[Stored items from a collection]
┄┄┄┄┄┄┄┄┄┄┄┄┄┄┄┄┄┄┄┄
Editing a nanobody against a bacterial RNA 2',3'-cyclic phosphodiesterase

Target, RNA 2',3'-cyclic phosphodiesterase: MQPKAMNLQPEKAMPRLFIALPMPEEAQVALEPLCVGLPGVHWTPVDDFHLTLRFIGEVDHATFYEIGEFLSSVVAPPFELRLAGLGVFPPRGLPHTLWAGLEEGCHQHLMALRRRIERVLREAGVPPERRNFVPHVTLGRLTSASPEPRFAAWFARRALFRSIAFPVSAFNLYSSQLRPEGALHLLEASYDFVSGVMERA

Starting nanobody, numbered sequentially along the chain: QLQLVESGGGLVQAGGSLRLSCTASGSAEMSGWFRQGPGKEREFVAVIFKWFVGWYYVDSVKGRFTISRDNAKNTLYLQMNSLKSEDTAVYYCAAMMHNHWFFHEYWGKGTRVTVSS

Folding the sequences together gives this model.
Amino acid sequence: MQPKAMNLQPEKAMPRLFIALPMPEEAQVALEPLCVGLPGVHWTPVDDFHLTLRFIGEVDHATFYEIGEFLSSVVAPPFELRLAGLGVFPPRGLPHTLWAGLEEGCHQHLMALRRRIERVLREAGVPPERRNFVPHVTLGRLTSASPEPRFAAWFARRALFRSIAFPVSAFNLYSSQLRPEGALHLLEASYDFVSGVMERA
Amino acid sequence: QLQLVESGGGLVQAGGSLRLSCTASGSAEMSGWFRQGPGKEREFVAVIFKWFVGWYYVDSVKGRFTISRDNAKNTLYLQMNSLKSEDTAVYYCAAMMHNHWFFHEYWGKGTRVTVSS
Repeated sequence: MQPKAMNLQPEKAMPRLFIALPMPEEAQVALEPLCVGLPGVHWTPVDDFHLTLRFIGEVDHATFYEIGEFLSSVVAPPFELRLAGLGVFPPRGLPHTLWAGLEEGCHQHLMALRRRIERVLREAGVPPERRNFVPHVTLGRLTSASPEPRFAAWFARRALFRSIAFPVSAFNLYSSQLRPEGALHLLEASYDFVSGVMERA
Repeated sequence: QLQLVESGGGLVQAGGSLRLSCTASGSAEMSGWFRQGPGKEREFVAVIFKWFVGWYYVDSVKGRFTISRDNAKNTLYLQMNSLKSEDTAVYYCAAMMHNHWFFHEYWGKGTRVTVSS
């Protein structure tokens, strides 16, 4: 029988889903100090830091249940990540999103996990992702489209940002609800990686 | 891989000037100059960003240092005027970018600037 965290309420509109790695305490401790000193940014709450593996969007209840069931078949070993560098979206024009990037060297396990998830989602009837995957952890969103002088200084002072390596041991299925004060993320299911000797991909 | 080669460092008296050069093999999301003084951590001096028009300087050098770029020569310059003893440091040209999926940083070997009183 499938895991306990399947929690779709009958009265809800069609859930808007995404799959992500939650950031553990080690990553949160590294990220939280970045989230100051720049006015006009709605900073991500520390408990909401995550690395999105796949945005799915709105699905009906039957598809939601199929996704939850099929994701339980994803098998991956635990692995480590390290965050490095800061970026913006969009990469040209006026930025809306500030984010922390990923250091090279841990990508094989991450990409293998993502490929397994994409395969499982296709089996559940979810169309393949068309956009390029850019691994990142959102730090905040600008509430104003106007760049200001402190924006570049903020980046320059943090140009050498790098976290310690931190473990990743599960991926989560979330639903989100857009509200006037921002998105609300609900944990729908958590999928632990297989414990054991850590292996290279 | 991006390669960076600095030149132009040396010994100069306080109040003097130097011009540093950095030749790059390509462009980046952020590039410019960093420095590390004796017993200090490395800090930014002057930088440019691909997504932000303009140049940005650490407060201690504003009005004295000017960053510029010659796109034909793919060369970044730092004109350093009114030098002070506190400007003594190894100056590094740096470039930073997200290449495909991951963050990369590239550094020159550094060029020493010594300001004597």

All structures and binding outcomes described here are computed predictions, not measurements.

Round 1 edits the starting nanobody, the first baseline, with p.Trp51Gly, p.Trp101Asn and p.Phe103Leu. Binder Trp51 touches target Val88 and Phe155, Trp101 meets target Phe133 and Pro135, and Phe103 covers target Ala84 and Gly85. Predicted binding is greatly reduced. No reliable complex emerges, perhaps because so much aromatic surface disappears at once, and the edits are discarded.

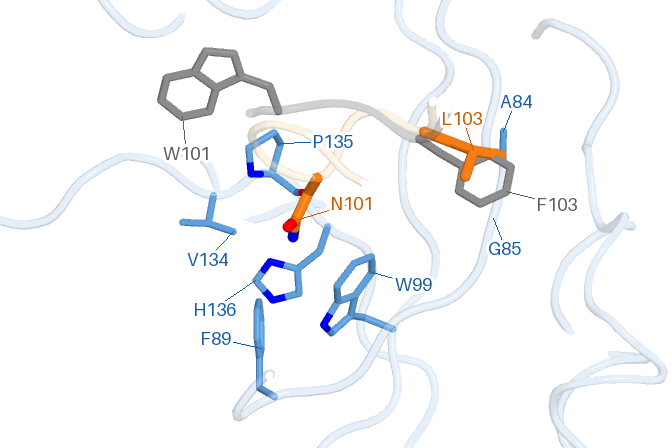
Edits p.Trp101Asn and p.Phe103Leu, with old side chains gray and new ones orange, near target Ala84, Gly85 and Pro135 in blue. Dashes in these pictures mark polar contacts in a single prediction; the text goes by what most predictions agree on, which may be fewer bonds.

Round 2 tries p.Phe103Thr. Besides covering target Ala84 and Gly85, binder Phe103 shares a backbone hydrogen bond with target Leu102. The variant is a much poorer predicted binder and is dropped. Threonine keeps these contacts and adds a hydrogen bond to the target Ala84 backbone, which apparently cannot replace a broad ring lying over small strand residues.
┄┄┄┄┄┄┄┄┄┄┄┄┄┄┄┄┄┄┄┄
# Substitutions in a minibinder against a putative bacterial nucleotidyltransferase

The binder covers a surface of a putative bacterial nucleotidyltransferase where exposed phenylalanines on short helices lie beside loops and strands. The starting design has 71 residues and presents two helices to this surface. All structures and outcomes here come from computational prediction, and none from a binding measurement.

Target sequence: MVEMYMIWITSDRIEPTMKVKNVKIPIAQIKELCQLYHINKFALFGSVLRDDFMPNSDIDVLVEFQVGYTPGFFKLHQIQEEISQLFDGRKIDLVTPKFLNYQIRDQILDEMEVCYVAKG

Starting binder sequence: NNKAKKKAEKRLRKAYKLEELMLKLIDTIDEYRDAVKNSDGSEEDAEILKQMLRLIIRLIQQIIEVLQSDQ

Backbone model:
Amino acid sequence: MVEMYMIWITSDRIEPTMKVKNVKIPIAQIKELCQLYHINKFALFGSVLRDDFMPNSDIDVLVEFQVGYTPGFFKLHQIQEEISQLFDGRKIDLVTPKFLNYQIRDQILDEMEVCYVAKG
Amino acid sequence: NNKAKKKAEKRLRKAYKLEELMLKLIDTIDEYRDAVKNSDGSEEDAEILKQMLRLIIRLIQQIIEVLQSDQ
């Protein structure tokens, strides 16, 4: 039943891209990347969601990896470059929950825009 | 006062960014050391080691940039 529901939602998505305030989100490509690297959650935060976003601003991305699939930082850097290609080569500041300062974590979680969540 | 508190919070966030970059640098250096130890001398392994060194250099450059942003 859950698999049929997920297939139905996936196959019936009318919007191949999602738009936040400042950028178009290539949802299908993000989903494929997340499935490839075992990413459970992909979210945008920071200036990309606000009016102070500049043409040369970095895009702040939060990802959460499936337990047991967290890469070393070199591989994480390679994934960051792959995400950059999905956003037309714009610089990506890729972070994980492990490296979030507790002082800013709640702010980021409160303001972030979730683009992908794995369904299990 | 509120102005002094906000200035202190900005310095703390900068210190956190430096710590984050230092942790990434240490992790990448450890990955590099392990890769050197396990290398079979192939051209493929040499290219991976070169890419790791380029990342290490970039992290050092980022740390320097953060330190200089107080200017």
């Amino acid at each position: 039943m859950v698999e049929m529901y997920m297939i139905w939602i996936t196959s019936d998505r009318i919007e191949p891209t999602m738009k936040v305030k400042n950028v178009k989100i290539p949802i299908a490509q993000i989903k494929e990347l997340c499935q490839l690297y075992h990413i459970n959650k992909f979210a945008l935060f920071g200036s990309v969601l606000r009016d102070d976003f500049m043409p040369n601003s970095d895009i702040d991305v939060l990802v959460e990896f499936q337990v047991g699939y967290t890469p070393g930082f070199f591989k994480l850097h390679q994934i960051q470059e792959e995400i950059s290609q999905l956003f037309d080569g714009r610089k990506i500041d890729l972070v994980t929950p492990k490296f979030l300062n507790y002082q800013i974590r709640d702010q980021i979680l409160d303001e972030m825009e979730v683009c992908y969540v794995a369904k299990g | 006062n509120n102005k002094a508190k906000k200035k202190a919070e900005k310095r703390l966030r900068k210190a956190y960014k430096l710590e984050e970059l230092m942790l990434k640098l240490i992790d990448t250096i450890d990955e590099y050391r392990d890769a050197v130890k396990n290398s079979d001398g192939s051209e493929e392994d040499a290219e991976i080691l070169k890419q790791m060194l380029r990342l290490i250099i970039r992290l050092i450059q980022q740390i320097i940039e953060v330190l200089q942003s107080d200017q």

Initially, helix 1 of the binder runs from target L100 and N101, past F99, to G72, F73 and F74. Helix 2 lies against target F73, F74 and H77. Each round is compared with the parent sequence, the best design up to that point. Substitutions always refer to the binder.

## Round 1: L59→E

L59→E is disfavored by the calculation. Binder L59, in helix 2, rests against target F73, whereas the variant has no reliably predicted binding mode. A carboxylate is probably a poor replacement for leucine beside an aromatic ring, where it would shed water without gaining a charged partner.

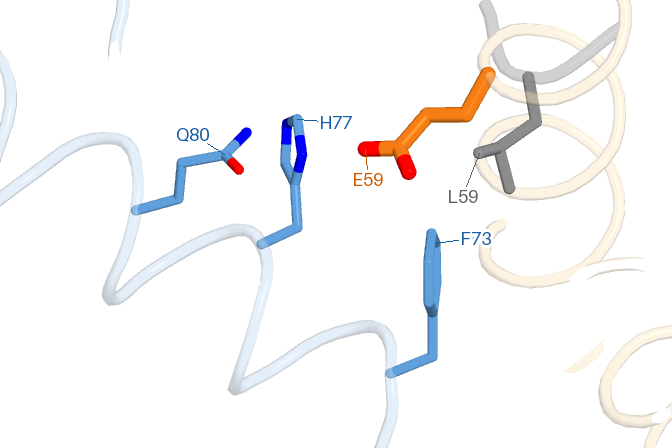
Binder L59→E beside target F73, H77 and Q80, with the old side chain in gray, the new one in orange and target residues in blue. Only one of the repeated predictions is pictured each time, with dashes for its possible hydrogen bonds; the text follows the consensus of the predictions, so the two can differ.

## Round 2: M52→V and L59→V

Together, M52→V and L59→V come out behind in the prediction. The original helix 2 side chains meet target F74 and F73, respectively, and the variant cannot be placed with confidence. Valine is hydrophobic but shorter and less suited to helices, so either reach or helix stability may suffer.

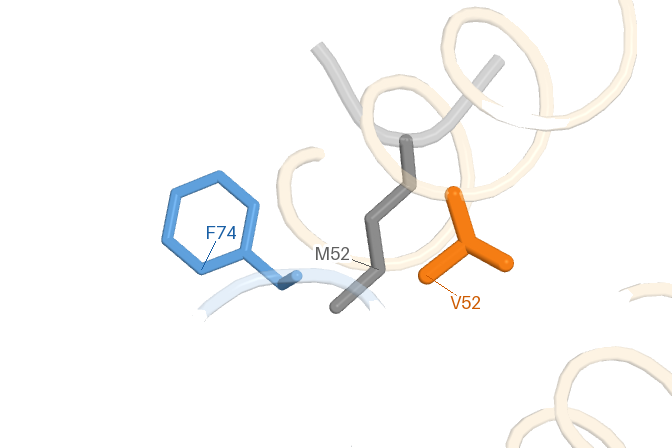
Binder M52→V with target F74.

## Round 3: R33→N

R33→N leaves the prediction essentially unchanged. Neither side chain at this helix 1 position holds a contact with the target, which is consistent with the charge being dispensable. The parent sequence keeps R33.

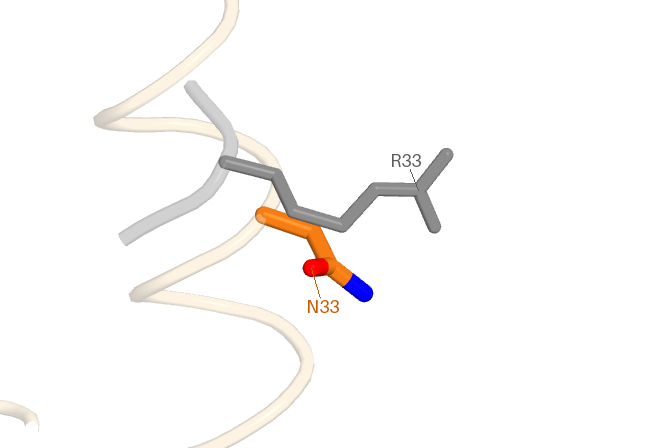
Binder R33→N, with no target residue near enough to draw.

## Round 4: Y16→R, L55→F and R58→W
┄┄┄┄┄┄┄┄┄┄┄┄┄┄┄┄┄┄┄┄
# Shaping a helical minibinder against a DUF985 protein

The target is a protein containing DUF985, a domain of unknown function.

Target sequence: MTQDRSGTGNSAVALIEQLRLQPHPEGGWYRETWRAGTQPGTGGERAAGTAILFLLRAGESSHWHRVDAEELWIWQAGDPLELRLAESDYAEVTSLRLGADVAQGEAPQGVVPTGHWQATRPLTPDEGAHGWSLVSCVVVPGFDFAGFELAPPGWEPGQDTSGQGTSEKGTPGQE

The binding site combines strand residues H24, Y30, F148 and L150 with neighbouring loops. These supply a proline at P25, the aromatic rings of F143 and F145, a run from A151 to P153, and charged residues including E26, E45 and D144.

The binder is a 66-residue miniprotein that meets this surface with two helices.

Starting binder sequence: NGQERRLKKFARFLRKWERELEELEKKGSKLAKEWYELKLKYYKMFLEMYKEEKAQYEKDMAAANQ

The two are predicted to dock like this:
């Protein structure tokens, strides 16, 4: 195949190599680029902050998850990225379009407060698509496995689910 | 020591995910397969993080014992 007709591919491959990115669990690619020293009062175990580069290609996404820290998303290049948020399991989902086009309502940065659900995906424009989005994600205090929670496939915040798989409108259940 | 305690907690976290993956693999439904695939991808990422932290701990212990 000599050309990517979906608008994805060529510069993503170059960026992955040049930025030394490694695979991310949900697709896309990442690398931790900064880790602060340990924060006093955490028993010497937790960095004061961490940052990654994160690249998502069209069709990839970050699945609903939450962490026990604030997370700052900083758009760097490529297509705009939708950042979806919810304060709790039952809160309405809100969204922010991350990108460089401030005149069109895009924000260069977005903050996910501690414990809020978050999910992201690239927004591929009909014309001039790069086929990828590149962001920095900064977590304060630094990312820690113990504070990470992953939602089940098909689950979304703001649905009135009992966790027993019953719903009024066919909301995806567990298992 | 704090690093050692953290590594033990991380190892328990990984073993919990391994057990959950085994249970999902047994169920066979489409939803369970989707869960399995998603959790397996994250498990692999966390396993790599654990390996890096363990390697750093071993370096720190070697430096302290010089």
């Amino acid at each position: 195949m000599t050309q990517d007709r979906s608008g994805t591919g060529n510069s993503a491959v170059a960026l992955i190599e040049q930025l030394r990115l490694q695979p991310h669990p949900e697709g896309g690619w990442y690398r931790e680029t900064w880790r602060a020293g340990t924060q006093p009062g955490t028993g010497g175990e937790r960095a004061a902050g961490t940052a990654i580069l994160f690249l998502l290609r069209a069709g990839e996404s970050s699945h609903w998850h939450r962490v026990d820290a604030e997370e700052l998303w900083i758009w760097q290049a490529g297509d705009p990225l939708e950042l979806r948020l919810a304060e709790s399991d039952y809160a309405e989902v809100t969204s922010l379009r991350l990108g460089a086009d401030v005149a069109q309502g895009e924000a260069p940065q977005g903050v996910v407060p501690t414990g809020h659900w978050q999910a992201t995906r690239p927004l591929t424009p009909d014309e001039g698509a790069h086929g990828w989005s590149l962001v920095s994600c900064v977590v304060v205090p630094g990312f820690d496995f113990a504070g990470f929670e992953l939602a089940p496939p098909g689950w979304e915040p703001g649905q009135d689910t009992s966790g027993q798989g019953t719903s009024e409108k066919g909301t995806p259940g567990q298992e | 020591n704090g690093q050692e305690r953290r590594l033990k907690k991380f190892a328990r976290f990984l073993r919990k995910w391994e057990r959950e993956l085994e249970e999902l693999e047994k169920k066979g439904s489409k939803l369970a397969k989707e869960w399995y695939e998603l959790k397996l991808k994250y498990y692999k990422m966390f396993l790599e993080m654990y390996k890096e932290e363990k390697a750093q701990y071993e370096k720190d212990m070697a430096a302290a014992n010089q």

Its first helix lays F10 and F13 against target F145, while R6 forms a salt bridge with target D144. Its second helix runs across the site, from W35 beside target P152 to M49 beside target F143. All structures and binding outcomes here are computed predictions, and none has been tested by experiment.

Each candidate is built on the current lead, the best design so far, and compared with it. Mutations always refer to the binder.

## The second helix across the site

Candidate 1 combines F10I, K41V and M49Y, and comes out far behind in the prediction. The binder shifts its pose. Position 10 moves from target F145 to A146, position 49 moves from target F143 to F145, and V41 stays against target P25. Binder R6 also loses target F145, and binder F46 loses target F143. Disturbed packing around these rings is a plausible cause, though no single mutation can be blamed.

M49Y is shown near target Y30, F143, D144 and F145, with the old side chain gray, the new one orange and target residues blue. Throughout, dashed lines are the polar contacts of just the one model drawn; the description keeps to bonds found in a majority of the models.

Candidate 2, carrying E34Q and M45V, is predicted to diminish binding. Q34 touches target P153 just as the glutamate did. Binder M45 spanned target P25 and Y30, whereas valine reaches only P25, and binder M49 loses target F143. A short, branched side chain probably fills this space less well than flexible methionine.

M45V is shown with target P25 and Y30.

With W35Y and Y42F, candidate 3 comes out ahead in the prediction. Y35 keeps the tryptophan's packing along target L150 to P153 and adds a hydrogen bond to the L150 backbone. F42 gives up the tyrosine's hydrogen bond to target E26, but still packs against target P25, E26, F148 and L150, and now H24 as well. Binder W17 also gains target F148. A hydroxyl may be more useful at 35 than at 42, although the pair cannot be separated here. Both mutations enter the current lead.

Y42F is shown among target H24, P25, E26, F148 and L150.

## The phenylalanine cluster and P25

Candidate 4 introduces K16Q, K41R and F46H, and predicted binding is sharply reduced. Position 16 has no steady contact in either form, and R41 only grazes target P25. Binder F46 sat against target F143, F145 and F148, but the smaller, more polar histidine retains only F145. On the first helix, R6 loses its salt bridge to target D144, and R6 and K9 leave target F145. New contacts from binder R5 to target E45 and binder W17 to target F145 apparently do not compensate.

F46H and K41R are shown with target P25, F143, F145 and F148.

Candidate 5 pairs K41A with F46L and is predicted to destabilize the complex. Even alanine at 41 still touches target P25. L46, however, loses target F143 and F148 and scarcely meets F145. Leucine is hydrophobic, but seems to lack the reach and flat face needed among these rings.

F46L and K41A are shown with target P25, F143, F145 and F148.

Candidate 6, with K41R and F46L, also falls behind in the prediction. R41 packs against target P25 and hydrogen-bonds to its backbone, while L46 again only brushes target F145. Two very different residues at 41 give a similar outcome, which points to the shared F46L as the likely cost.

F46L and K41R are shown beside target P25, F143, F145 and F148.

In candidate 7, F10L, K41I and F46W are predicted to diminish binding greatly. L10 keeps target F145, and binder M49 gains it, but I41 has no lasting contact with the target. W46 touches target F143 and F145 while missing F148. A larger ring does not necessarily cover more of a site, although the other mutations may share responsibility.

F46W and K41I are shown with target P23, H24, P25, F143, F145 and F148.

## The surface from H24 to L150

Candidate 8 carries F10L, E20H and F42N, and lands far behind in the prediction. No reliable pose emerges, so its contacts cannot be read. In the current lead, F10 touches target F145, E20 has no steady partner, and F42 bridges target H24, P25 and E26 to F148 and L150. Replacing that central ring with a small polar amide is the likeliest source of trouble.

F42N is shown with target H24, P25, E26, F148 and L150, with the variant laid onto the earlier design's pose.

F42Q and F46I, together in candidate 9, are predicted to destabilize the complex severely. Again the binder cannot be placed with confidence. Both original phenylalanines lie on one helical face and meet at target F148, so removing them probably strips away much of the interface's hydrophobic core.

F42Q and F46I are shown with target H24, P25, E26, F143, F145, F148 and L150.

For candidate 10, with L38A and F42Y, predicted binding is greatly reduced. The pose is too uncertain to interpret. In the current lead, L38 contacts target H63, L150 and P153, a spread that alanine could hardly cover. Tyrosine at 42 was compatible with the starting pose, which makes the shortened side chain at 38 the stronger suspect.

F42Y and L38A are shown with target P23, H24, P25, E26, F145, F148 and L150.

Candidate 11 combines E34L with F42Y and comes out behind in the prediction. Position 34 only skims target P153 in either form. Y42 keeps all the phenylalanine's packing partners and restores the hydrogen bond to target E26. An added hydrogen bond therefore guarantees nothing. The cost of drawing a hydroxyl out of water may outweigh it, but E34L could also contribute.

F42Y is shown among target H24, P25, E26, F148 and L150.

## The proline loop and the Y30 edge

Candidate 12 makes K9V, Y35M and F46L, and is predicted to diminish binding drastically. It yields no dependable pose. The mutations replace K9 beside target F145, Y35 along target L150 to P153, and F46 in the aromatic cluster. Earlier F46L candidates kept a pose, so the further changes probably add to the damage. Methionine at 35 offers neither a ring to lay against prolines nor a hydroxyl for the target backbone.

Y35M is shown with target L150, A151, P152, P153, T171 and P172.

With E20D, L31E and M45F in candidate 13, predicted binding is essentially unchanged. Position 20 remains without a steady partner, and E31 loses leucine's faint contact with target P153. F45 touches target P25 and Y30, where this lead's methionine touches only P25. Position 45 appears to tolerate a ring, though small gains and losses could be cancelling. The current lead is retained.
┄┄┄┄┄┄┄┄┄┄┄┄┄┄┄┄┄┄┄┄
Only the lines above from the line with "Editing a nanobody" to the line with "Target, RNA 2',3'-cyclic", those two lines included, should be reproduced exactly.

Editing a nanobody against a bacterial RNA 2',3'-cyclic phosphodiesterase

Target, RNA 2',3'-cyclic phosphodiesterase: MQPKAMNLQPEKAMPRLFIALPMPEEAQVALEPLCVGLPGVHWTPVDDFHLTLRFIGEVDHATFYEIGEFLSSVVAPPFELRLAGLGVFPPRGLPHTLWAGLEEGCHQHLMALRRRIERVLREAGVPPERRNFVPHVTLGRLTSASPEPRFAAWFARRALFRSIAFPVSAFNLYSSQLRPEGALHLLEASYDFVSGVMERA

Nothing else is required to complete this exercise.